Cenotes, Yucatan Peninsula, Mexico
There are very few surface lakes in the Yucatan Peninsula but the porous calcium carbonate structure of the geology of the area allows the surface water to sink through and form significant underground ‘rivers’. Small underwater ‘lakes’ can form where the ground falls away due to erosion and forms the equivalent of caves or sinkholes,. In Mexico, these underground bodies of water are referred to as CENOTES.
We visited two. The first was run as a very commercial operation with admission fees, reinforced side walls and comfortable steps down to the water’s edge.
It’s hot in Mexico and when it is hot there is nothing as refreshing as a quick dip in a Cenote. Tour operators and tourist-oriented enterprises know a good thing when they see one and many tours now include a dip in a Cenote as part of the Mayan experience in the Yucatan Peninsula.

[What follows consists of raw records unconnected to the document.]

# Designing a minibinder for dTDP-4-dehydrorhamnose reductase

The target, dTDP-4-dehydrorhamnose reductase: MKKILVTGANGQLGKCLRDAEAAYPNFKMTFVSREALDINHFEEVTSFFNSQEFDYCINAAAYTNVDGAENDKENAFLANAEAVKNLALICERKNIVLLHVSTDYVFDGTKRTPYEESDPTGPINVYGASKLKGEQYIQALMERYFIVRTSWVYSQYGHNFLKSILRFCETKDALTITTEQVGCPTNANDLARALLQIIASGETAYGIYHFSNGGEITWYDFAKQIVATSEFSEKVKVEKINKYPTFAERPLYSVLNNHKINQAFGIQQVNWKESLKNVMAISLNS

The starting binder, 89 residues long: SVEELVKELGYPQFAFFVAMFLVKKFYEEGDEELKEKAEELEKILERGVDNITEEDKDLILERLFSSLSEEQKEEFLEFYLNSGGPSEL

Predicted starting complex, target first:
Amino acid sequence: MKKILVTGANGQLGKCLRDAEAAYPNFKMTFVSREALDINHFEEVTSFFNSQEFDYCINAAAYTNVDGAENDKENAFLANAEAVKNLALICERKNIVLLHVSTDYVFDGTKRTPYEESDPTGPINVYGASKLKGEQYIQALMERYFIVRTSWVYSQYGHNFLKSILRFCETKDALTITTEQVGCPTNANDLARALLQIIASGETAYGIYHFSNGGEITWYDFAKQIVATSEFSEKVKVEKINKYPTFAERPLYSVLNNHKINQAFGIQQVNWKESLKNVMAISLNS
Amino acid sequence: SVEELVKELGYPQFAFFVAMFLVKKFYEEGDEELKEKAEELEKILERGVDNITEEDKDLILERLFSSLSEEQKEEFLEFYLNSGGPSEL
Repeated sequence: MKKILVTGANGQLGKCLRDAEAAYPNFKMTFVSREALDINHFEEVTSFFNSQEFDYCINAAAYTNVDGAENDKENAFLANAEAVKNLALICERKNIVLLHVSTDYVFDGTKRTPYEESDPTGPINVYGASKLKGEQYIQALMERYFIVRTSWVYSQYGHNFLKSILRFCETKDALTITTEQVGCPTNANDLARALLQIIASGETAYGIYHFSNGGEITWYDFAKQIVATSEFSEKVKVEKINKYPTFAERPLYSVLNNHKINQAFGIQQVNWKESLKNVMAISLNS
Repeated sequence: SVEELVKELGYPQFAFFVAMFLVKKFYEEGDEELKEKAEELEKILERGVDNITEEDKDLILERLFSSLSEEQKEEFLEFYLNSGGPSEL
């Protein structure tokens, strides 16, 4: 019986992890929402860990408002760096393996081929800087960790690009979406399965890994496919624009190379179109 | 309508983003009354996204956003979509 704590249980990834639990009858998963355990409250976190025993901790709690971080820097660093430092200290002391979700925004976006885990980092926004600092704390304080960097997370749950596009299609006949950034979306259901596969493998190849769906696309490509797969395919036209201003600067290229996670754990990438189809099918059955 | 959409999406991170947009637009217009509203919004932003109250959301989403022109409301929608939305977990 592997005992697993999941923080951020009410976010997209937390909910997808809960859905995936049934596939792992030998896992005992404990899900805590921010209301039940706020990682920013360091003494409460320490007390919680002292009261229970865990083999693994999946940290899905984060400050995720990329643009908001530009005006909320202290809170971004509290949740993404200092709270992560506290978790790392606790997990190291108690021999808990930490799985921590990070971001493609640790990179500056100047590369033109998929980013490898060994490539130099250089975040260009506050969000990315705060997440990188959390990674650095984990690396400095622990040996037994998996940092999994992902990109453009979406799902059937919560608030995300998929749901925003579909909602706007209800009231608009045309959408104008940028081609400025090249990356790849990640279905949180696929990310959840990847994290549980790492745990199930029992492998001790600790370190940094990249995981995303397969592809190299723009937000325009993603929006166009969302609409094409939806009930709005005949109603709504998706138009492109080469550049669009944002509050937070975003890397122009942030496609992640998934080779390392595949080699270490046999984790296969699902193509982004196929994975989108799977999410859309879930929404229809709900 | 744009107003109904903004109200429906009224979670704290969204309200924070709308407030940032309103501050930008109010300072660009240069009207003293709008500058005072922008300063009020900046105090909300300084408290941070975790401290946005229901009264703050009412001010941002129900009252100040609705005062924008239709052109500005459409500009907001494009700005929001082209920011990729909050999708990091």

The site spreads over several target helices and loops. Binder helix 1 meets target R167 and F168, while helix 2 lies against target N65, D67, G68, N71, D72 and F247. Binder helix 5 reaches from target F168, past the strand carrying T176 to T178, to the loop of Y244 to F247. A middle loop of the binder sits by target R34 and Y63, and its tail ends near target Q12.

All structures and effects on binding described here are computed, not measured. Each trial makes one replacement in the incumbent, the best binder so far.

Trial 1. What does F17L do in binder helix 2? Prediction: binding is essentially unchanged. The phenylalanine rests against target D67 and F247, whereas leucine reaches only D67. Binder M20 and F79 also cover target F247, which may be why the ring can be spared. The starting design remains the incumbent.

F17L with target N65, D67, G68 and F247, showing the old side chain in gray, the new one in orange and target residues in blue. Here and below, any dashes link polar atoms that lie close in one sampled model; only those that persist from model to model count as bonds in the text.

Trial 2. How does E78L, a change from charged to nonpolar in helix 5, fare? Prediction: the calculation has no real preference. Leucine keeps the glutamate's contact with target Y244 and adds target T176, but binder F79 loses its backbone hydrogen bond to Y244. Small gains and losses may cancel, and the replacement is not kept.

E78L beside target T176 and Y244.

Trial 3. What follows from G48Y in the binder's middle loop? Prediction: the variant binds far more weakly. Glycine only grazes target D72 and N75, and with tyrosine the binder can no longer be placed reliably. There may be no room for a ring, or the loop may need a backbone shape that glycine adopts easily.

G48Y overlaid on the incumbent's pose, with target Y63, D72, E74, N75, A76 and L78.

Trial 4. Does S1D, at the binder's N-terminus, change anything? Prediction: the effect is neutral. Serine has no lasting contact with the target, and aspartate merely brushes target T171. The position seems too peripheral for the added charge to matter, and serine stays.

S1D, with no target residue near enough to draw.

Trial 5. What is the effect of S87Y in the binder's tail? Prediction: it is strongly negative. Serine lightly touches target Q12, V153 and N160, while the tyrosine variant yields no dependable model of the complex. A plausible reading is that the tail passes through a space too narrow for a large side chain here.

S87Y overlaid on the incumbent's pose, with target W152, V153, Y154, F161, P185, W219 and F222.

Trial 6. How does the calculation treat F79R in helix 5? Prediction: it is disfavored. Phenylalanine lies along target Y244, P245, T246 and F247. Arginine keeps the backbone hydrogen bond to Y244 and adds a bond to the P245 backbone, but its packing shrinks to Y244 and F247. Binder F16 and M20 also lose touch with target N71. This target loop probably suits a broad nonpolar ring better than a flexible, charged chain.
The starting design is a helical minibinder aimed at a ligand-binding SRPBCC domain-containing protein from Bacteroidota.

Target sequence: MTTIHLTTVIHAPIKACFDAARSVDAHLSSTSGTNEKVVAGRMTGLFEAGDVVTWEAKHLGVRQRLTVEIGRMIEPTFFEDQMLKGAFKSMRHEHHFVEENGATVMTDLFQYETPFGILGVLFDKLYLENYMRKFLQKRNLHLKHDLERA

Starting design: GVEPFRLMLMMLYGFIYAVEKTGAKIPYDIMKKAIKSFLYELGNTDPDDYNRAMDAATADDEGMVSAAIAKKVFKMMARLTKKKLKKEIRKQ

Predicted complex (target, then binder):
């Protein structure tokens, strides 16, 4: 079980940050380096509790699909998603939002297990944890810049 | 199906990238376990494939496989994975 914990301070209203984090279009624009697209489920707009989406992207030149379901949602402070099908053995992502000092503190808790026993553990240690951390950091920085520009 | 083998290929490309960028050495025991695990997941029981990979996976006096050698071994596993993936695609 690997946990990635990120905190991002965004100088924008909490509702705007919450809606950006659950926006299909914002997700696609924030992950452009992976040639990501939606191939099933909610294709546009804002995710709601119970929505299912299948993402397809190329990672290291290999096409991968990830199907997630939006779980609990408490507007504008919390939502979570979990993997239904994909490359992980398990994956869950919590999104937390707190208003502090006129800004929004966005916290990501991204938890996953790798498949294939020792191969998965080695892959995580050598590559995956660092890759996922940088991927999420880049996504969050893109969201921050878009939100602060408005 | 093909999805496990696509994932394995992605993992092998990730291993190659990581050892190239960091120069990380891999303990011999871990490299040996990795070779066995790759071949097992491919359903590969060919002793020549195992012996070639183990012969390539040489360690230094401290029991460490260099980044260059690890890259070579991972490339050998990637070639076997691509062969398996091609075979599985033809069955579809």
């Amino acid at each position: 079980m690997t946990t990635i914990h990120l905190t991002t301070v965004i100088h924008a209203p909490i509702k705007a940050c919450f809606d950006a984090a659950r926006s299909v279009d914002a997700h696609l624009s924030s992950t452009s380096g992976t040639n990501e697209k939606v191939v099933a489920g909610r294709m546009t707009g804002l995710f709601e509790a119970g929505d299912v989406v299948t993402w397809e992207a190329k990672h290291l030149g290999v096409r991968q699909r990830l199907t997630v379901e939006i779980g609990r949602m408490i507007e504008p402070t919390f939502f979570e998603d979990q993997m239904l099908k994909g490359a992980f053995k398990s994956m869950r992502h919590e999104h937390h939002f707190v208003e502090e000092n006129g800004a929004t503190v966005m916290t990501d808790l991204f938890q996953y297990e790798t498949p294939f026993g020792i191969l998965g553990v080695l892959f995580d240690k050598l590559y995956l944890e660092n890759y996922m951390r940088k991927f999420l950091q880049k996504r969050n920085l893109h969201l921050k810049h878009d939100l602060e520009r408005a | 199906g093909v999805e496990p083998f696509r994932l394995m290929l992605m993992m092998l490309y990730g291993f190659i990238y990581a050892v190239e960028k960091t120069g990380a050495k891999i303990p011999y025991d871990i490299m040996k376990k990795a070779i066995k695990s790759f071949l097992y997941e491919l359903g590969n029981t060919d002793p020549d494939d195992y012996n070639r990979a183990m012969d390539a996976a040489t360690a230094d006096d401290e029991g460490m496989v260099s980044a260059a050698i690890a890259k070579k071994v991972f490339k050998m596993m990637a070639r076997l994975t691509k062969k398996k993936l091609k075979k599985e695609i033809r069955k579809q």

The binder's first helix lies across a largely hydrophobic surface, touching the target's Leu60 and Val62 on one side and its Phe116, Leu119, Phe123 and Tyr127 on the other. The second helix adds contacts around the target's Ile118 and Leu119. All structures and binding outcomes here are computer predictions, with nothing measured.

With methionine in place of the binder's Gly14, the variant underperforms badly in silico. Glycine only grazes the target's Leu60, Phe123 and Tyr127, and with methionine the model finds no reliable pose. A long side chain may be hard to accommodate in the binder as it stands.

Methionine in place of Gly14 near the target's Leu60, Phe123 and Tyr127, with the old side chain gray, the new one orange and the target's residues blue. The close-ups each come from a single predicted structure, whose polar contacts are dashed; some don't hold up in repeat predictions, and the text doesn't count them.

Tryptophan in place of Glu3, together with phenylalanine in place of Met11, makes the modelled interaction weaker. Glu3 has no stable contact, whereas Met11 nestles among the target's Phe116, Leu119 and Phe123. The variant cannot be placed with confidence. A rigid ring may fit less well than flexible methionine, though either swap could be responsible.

Each of the Cenotes is different in shape and depth. Each can have its own micro climate supporting tropical vegetation somewhat different from the vegetation found in the countryside around the Cenote. Where the Cenote is open to the skies above, lush vines growing down the walls proliferate, but where the Cenote is an underground cavern, with very little light, the lush greens are absent.
The second cenote that we visited was much more ‘original’ in its nature and required descent on a steep set of stairs down to an underground cavern with limited electric lighting to allow visitors to see a bit in the cavern. Going from the commercial-style cenote, open to the skies, down to an underground cavern was a pretty significant contrast.
Playa del Carmen, Yucatan Peninsula, Mexico
The beach beckons, but my reason for traveling to Playa del Carmen had nothing to do with the beaches. I was running out of storage space on my CF cards and wanted to have my photos transferred to a CD so that I could just keep on shooting. (Location)
Coba, Mayan Ruins, Yucatan Peninsula, Mexico
For those visiting the Yucatan Peninsula of Mexico, the Mayan ruins at Chichen-Itza are likely the highest priority and certainly the most heavily visited by tourists. Unlike the Chichen-Itza site with its wide pathways and open grounds with local merchants lining the pathways, Coba is still the path less traveled with narrower pathways, a definite jungle feeling and only one location to buy souvenirs and that location is outside of the site.
A portion of the beach at Palladium Resorts, Yucatan Peninsula: After a day or two of trudging through jungles and looking at Mayan ruins at Coba and Chichen-Itza, a bit of sun, surf and sand sure looks tempting. And, of course, playing or watching beach volleyball can take one’s mind off of Mayan ruins.